With trial court dockets packed and limited time for hearings, Florida courts will sometimes seek to streamline the process by denying motions without hearings. However, when it comes to motion to vacate judgments, Florida law frequently requires an evidentiary hearing, which provides an opportunity to call witnesses and present evidence in support of relief from the judgment. This article provides a brief note on case law underlying this concept. If you have questions about relief from judgements, vacating judgments, setting aside judgments, or challenging judgments, please contact Bernhard Law Firm at 786-871-3349, abernhard@bernhardlawfirm.com, www.bernhardlawfirm.com.

When reviewing a motion for relief from judgment, Florida law requires a trial court to liberally apply Florida Rule of Civil Procedure 1.540 and liberally grant relief thereunder.[1] Additionally, Florida law requires a trial court to hold an evidentiary hearing whenever the movant so much as raises any colorable grounds for relief under Rule 1.540.[2] This basic requirement for an evidentiary hearing derives from Florida’s constitutional due process right to a full, fair, and meaningful opportunity to be heard.[3] Failure to provide the evidentiary hearing is fundamental error. Id.

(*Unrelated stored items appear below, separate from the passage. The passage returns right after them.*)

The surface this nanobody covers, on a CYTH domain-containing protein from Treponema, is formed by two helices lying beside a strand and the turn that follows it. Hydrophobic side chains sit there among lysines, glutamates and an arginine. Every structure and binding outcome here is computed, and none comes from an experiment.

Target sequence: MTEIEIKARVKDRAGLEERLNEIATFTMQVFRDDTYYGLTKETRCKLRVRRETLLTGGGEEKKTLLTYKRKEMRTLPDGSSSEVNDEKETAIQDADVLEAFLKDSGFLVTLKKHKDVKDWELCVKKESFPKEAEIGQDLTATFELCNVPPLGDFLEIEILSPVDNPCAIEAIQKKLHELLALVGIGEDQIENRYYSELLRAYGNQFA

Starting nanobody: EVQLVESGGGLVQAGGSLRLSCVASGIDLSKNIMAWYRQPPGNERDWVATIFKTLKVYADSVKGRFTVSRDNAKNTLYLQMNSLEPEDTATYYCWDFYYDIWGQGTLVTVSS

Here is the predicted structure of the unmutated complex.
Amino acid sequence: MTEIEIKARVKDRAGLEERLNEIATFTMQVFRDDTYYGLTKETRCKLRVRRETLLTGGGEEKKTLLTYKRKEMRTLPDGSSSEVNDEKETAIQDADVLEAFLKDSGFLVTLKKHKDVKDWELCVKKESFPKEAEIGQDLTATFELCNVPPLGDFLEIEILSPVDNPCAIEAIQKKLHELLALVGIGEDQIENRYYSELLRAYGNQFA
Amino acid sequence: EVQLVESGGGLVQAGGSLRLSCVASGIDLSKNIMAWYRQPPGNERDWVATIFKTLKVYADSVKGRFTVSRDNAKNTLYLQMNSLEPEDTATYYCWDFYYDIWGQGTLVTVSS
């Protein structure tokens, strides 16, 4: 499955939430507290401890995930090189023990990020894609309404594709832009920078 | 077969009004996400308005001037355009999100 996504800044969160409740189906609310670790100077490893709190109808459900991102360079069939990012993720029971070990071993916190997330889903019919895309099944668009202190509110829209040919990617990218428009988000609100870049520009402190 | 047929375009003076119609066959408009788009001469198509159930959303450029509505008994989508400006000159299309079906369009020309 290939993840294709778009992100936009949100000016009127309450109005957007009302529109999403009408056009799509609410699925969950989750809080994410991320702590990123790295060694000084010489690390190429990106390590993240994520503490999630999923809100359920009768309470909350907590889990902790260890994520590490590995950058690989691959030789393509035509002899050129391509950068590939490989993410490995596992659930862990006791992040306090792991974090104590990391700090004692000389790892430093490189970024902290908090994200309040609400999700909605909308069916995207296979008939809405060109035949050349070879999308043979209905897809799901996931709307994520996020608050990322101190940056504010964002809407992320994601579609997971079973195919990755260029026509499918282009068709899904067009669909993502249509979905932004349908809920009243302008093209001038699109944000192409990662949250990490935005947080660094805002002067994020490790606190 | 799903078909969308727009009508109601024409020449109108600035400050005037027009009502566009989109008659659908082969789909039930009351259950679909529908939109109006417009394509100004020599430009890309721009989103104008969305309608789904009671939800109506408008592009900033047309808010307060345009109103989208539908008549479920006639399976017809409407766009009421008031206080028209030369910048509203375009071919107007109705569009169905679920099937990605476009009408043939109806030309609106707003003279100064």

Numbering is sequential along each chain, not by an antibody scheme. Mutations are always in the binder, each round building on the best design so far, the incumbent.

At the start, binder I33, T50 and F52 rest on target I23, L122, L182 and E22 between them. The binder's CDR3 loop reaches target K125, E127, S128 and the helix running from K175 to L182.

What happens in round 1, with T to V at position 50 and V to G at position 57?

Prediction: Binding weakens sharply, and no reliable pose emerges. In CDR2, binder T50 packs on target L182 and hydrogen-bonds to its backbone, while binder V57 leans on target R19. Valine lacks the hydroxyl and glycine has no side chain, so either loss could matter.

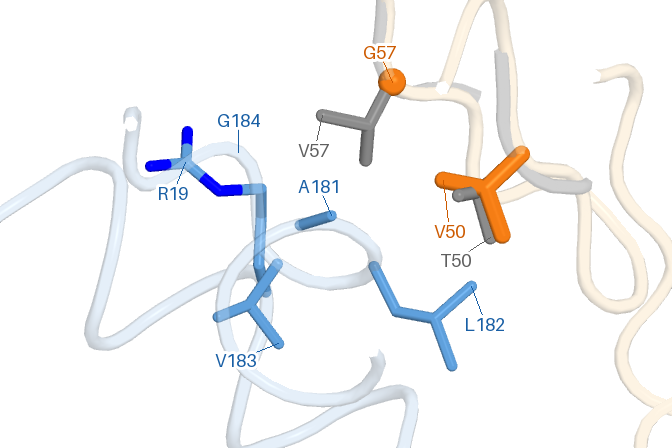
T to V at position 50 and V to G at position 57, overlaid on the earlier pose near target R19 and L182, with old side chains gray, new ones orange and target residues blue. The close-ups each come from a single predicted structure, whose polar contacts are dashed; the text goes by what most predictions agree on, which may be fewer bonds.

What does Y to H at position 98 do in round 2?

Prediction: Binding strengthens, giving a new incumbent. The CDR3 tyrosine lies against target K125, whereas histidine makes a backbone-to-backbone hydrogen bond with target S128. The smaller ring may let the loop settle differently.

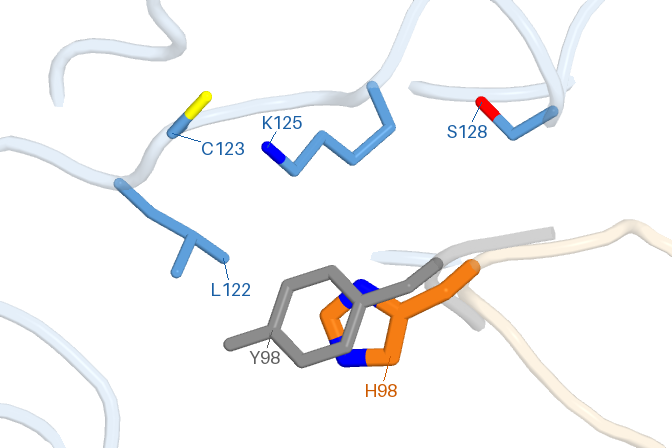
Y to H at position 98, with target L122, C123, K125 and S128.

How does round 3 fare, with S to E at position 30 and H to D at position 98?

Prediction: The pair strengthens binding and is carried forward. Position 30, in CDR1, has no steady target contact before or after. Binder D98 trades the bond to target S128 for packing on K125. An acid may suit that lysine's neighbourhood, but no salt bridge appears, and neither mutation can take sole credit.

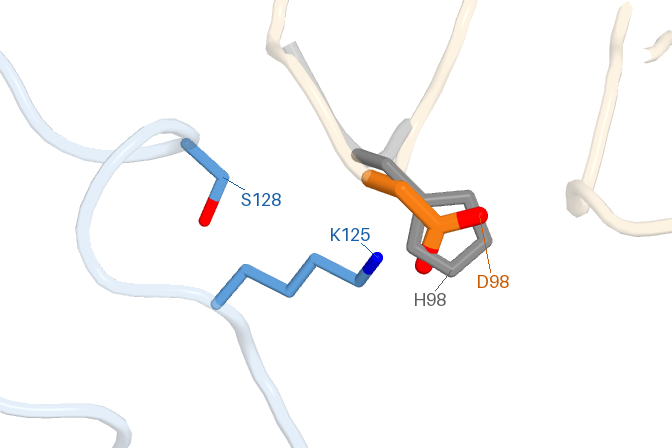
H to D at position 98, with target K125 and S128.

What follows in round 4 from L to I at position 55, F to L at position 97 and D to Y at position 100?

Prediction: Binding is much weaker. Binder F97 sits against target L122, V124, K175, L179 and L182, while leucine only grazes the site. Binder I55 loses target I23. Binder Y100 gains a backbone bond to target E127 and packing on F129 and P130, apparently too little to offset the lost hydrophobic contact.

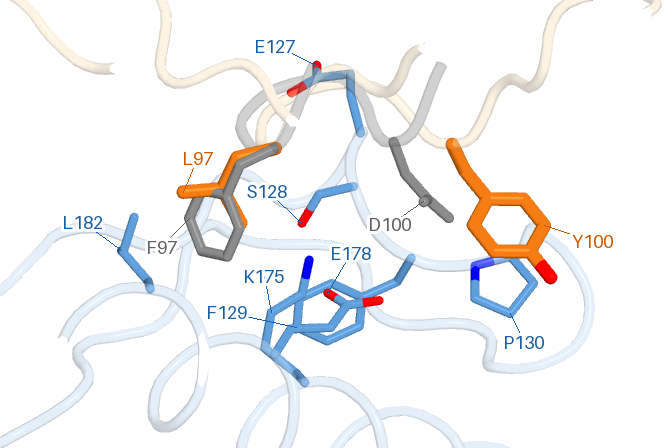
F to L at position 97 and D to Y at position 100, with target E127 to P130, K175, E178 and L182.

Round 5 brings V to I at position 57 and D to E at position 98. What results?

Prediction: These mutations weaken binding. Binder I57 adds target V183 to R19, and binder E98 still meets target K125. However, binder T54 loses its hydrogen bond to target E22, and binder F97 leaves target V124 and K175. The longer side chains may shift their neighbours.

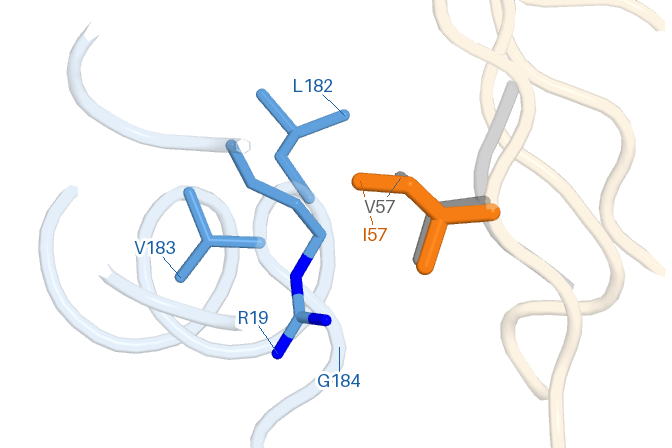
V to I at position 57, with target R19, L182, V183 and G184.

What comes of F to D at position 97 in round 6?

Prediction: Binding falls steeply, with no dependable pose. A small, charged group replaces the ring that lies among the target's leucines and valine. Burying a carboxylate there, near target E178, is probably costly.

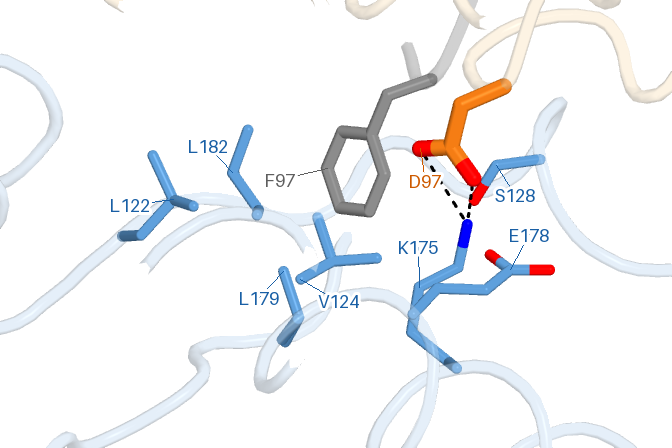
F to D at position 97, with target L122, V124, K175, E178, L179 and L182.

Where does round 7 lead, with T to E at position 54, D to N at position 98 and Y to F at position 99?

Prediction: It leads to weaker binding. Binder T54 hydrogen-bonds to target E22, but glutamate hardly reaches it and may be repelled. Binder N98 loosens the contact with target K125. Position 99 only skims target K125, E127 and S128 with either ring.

Colorable grounds for relief under Rule 1.540 expressly include mistakes, inadvertence, excusable neglect, newly discovered evidence, and fraud.[4] Rule 1.540(b)(1) “envisions an honest mistake during the regular course of litigation, including those that result from oversight, neglect, or accident.”[5] In addition to these general mistakes and inadvertence, excusable neglect is found where inaction results from a misunderstanding, a system gone awry, a clerical error, a secretarial error, or any other of the foibles to which human nature is heir.[6]
Under these standards, this Court has repeatedly held that corporate upheaval, administrative issues, changes in litigation counsel, and other foibles of human nature resulting in an attorney’s absence at a summary judgment hearing constitute excusable neglect under Florida law.[7] These happenings are colorable grounds requiring at least an evidentiary hearing, if not outright vacating of a judgment. Id.

This article only provided a brief note on case law underlying this concept. If you have questions about relief from judgements, vacating judgments, setting aside judgments, or challenging judgments, please contact Bernhard Law Firm at 786-871-3349, abernhard@bernhardlawfirm.com, www.bernhardlawfirm.com.
[1] Jerue v. Holladay, 945 So. 2d 589, 591 (Fla. 2d DCA 2006) (“Motions for relief from judgment should be liberally granted”); J.J.K. Int’l, Inc. v. Shivbaran, 985 So. 2d 66, 68 (Fla. 4th DCA 2008) (1.540(b) should be liberally construed); Wilson v. Woodward, 602 So. 2d 547, 549 (Fla. 2d DCA 1992) (same).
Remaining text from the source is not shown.